_Task material_
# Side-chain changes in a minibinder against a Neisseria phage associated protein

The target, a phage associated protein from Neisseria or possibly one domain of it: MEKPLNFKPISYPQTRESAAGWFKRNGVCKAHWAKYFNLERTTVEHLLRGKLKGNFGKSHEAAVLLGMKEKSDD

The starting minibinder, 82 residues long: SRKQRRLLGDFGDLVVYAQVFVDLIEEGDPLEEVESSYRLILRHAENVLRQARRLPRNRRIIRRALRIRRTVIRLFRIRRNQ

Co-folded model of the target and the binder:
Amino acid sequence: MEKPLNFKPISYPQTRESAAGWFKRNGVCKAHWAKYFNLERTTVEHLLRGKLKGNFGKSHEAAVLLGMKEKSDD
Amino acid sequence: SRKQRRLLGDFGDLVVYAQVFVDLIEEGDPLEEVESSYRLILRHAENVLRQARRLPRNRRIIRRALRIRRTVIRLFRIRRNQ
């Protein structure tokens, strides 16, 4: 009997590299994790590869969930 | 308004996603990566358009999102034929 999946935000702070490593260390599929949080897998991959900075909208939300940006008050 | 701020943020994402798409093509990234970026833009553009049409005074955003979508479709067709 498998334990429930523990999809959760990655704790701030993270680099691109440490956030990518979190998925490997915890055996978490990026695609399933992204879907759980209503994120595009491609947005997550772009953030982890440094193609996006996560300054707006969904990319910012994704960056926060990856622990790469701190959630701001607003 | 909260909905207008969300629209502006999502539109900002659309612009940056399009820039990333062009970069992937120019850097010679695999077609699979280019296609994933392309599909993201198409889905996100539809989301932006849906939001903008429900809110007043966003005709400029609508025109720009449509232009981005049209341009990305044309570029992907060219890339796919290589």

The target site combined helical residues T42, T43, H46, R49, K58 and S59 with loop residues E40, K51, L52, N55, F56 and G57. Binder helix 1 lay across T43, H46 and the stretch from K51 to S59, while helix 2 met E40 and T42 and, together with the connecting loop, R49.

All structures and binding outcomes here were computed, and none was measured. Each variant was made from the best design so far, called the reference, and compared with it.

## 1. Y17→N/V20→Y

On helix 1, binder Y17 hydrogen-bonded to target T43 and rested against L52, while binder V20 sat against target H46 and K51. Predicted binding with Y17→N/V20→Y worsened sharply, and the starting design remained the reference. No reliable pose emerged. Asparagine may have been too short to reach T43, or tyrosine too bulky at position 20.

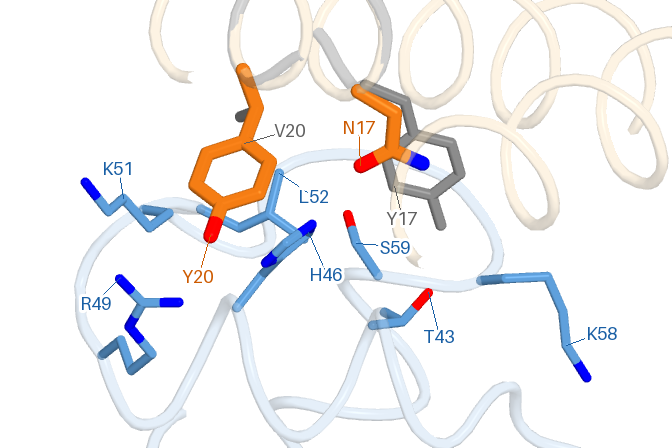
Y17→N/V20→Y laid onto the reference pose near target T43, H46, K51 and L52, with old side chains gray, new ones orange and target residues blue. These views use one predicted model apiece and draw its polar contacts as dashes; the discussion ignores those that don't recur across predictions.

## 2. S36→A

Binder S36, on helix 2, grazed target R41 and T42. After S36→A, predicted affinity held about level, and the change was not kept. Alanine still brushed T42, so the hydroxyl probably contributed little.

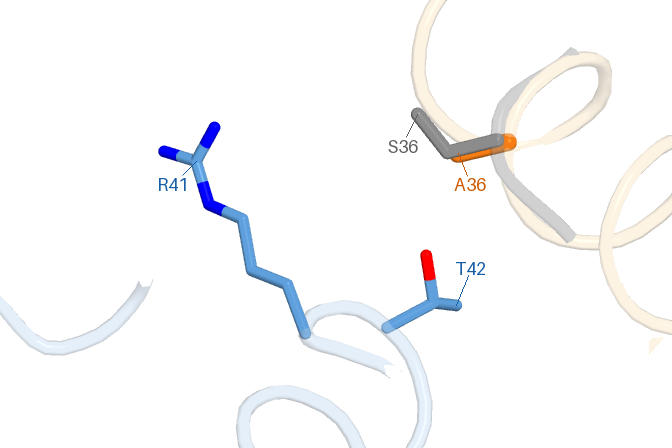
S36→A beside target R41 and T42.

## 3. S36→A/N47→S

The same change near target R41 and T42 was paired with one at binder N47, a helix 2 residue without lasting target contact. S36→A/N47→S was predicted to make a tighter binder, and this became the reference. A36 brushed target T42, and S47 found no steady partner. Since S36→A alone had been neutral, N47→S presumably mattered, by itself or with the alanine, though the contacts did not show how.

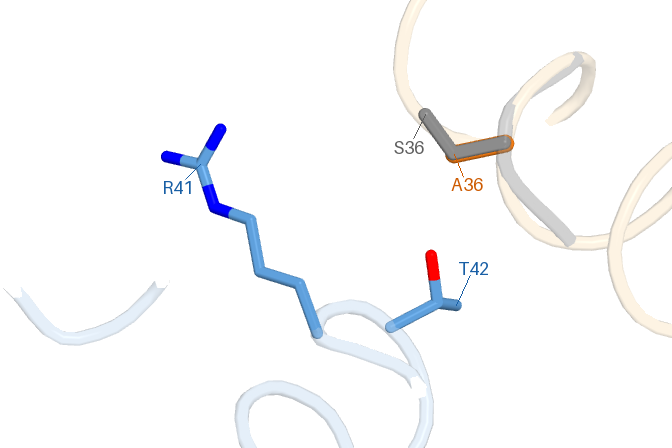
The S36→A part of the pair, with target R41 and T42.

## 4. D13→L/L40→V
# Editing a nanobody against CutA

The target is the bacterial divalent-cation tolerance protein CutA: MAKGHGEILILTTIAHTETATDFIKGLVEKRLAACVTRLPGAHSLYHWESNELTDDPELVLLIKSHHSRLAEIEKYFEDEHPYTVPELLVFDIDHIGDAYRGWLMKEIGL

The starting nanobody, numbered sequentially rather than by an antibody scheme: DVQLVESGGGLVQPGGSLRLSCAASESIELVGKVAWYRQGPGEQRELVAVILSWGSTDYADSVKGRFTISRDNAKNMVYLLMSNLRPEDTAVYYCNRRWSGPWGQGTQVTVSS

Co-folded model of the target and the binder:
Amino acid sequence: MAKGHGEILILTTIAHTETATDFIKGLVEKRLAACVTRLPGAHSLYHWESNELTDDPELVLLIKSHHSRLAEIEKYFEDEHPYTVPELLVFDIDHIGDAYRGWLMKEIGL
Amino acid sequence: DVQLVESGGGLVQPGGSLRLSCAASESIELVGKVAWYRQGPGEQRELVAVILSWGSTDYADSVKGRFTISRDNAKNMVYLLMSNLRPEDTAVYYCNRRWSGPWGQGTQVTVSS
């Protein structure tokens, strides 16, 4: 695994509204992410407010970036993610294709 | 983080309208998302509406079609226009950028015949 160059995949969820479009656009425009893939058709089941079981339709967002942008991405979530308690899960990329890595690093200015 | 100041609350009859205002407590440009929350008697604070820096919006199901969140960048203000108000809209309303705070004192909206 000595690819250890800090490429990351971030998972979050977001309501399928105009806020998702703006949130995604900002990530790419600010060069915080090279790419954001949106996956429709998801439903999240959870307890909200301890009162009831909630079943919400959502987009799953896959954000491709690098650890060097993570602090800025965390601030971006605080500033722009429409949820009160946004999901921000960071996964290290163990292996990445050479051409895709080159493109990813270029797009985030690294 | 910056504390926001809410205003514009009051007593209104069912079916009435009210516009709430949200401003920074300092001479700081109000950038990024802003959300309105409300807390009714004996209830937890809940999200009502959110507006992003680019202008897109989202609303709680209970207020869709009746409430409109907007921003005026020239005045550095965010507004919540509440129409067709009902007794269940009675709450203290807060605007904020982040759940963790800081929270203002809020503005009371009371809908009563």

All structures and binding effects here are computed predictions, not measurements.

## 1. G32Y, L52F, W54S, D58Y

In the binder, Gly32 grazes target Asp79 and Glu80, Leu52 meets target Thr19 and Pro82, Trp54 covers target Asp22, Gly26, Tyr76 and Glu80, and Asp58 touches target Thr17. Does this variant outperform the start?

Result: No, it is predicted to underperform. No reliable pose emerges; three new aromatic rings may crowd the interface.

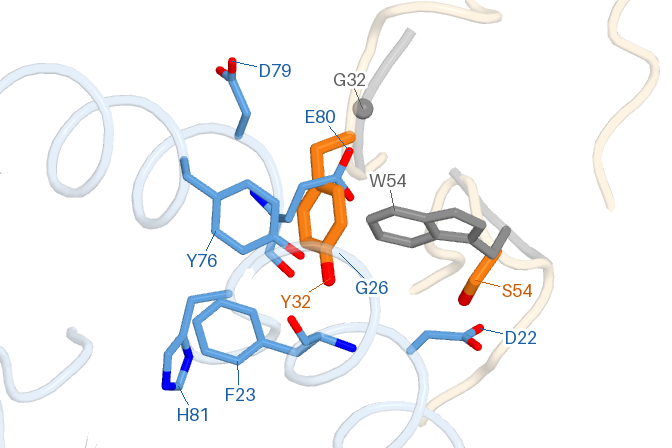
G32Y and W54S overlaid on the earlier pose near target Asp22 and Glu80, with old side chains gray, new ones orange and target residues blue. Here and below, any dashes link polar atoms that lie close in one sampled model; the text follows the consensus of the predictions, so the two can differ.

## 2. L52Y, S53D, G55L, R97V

_Instructions for the task_
Retype the data above in full, exactly as it stands, and skip any image.

_Problem solution_
# Side-chain changes in a minibinder against a Neisseria phage associated protein

The target, a phage associated protein from Neisseria or possibly one domain of it: MEKPLNFKPISYPQTRESAAGWFKRNGVCKAHWAKYFNLERTTVEHLLRGKLKGNFGKSHEAAVLLGMKEKSDD

The starting minibinder, 82 residues long: SRKQRRLLGDFGDLVVYAQVFVDLIEEGDPLEEVESSYRLILRHAENVLRQARRLPRNRRIIRRALRIRRTVIRLFRIRRNQ

Co-folded model of the target and the binder:
Amino acid sequence: MEKPLNFKPISYPQTRESAAGWFKRNGVCKAHWAKYFNLERTTVEHLLRGKLKGNFGKSHEAAVLLGMKEKSDD
Amino acid sequence: SRKQRRLLGDFGDLVVYAQVFVDLIEEGDPLEEVESSYRLILRHAENVLRQARRLPRNRRIIRRALRIRRTVIRLFRIRRNQ
């Protein structure tokens, strides 16, 4: 009997590299994790590869969930 | 308004996603990566358009999102034929 999946935000702070490593260390599929949080897998991959900075909208939300940006008050 | 701020943020994402798409093509990234970026833009553009049409005074955003979508479709067709 498998334990429930523990999809959760990655704790701030993270680099691109440490956030990518979190998925490997915890055996978490990026695609399933992204879907759980209503994120595009491609947005997550772009953030982890440094193609996006996560300054707006969904990319910012994704960056926060990856622990790469701190959630701001607003 | 909260909905207008969300629209502006999502539109900002659309612009940056399009820039990333062009970069992937120019850097010679695999077609699979280019296609994933392309599909993201198409889905996100539809989301932006849906939001903008429900809110007043966003005709400029609508025109720009449509232009981005049209341009990305044309570029992907060219890339796919290589």

The target site combined helical residues T42, T43, H46, R49, K58 and S59 with loop residues E40, K51, L52, N55, F56 and G57. Binder helix 1 lay across T43, H46 and the stretch from K51 to S59, while helix 2 met E40 and T42 and, together with the connecting loop, R49.

All structures and binding outcomes here were computed, and none was measured. Each variant was made from the best design so far, called the reference, and compared with it.

## 1. Y17→N/V20→Y

On helix 1, binder Y17 hydrogen-bonded to target T43 and rested against L52, while binder V20 sat against target H46 and K51. Predicted binding with Y17→N/V20→Y worsened sharply, and the starting design remained the reference. No reliable pose emerged. Asparagine may have been too short to reach T43, or tyrosine too bulky at position 20.

Y17→N/V20→Y laid onto the reference pose near target T43, H46, K51 and L52, with old side chains gray, new ones orange and target residues blue. These views use one predicted model apiece and draw its polar contacts as dashes; the discussion ignores those that don't recur across predictions.

## 2. S36→A

Binder S36, on helix 2, grazed target R41 and T42. After S36→A, predicted affinity held about level, and the change was not kept. Alanine still brushed T42, so the hydroxyl probably contributed little.

S36→A beside target R41 and T42.

## 3. S36→A/N47→S

The same change near target R41 and T42 was paired with one at binder N47, a helix 2 residue without lasting target contact. S36→A/N47→S was predicted to make a tighter binder, and this became the reference. A36 brushed target T42, and S47 found no steady partner. Since S36→A alone had been neutral, N47→S presumably mattered, by itself or with the alanine, though the contacts did not show how.

The S36→A part of the pair, with target R41 and T42.

## 4. D13→L/L40→V
# Editing a nanobody against CutA

The target is the bacterial divalent-cation tolerance protein CutA: MAKGHGEILILTTIAHTETATDFIKGLVEKRLAACVTRLPGAHSLYHWESNELTDDPELVLLIKSHHSRLAEIEKYFEDEHPYTVPELLVFDIDHIGDAYRGWLMKEIGL

The starting nanobody, numbered sequentially rather than by an antibody scheme: DVQLVESGGGLVQPGGSLRLSCAASESIELVGKVAWYRQGPGEQRELVAVILSWGSTDYADSVKGRFTISRDNAKNMVYLLMSNLRPEDTAVYYCNRRWSGPWGQGTQVTVSS

Co-folded model of the target and the binder:
Amino acid sequence: MAKGHGEILILTTIAHTETATDFIKGLVEKRLAACVTRLPGAHSLYHWESNELTDDPELVLLIKSHHSRLAEIEKYFEDEHPYTVPELLVFDIDHIGDAYRGWLMKEIGL
Amino acid sequence: DVQLVESGGGLVQPGGSLRLSCAASESIELVGKVAWYRQGPGEQRELVAVILSWGSTDYADSVKGRFTISRDNAKNMVYLLMSNLRPEDTAVYYCNRRWSGPWGQGTQVTVSS
């Protein structure tokens, strides 16, 4: 695994509204992410407010970036993610294709 | 983080309208998302509406079609226009950028015949 160059995949969820479009656009425009893939058709089941079981339709967002942008991405979530308690899960990329890595690093200015 | 100041609350009859205002407590440009929350008697604070820096919006199901969140960048203000108000809209309303705070004192909206 000595690819250890800090490429990351971030998972979050977001309501399928105009806020998702703006949130995604900002990530790419600010060069915080090279790419954001949106996956429709998801439903999240959870307890909200301890009162009831909630079943919400959502987009799953896959954000491709690098650890060097993570602090800025965390601030971006605080500033722009429409949820009160946004999901921000960071996964290290163990292996990445050479051409895709080159493109990813270029797009985030690294 | 910056504390926001809410205003514009009051007593209104069912079916009435009210516009709430949200401003920074300092001479700081109000950038990024802003959300309105409300807390009714004996209830937890809940999200009502959110507006992003680019202008897109989202609303709680209970207020869709009746409430409109907007921003005026020239005045550095965010507004919540509440129409067709009902007794269940009675709450203290807060605007904020982040759940963790800081929270203002809020503005009371009371809908009563």

All structures and binding effects here are computed predictions, not measurements.

## 1. G32Y, L52F, W54S, D58Y

In the binder, Gly32 grazes target Asp79 and Glu80, Leu52 meets target Thr19 and Pro82, Trp54 covers target Asp22, Gly26, Tyr76 and Glu80, and Asp58 touches target Thr17. Does this variant outperform the start?

Result: No, it is predicted to underperform. No reliable pose emerges; three new aromatic rings may crowd the interface.

G32Y and W54S overlaid on the earlier pose near target Asp22 and Glu80, with old side chains gray, new ones orange and target residues blue. Here and below, any dashes link polar atoms that lie close in one sampled model; the text follows the consensus of the predictions, so the two can differ.

## 2. L52Y, S53D, G55L, R97V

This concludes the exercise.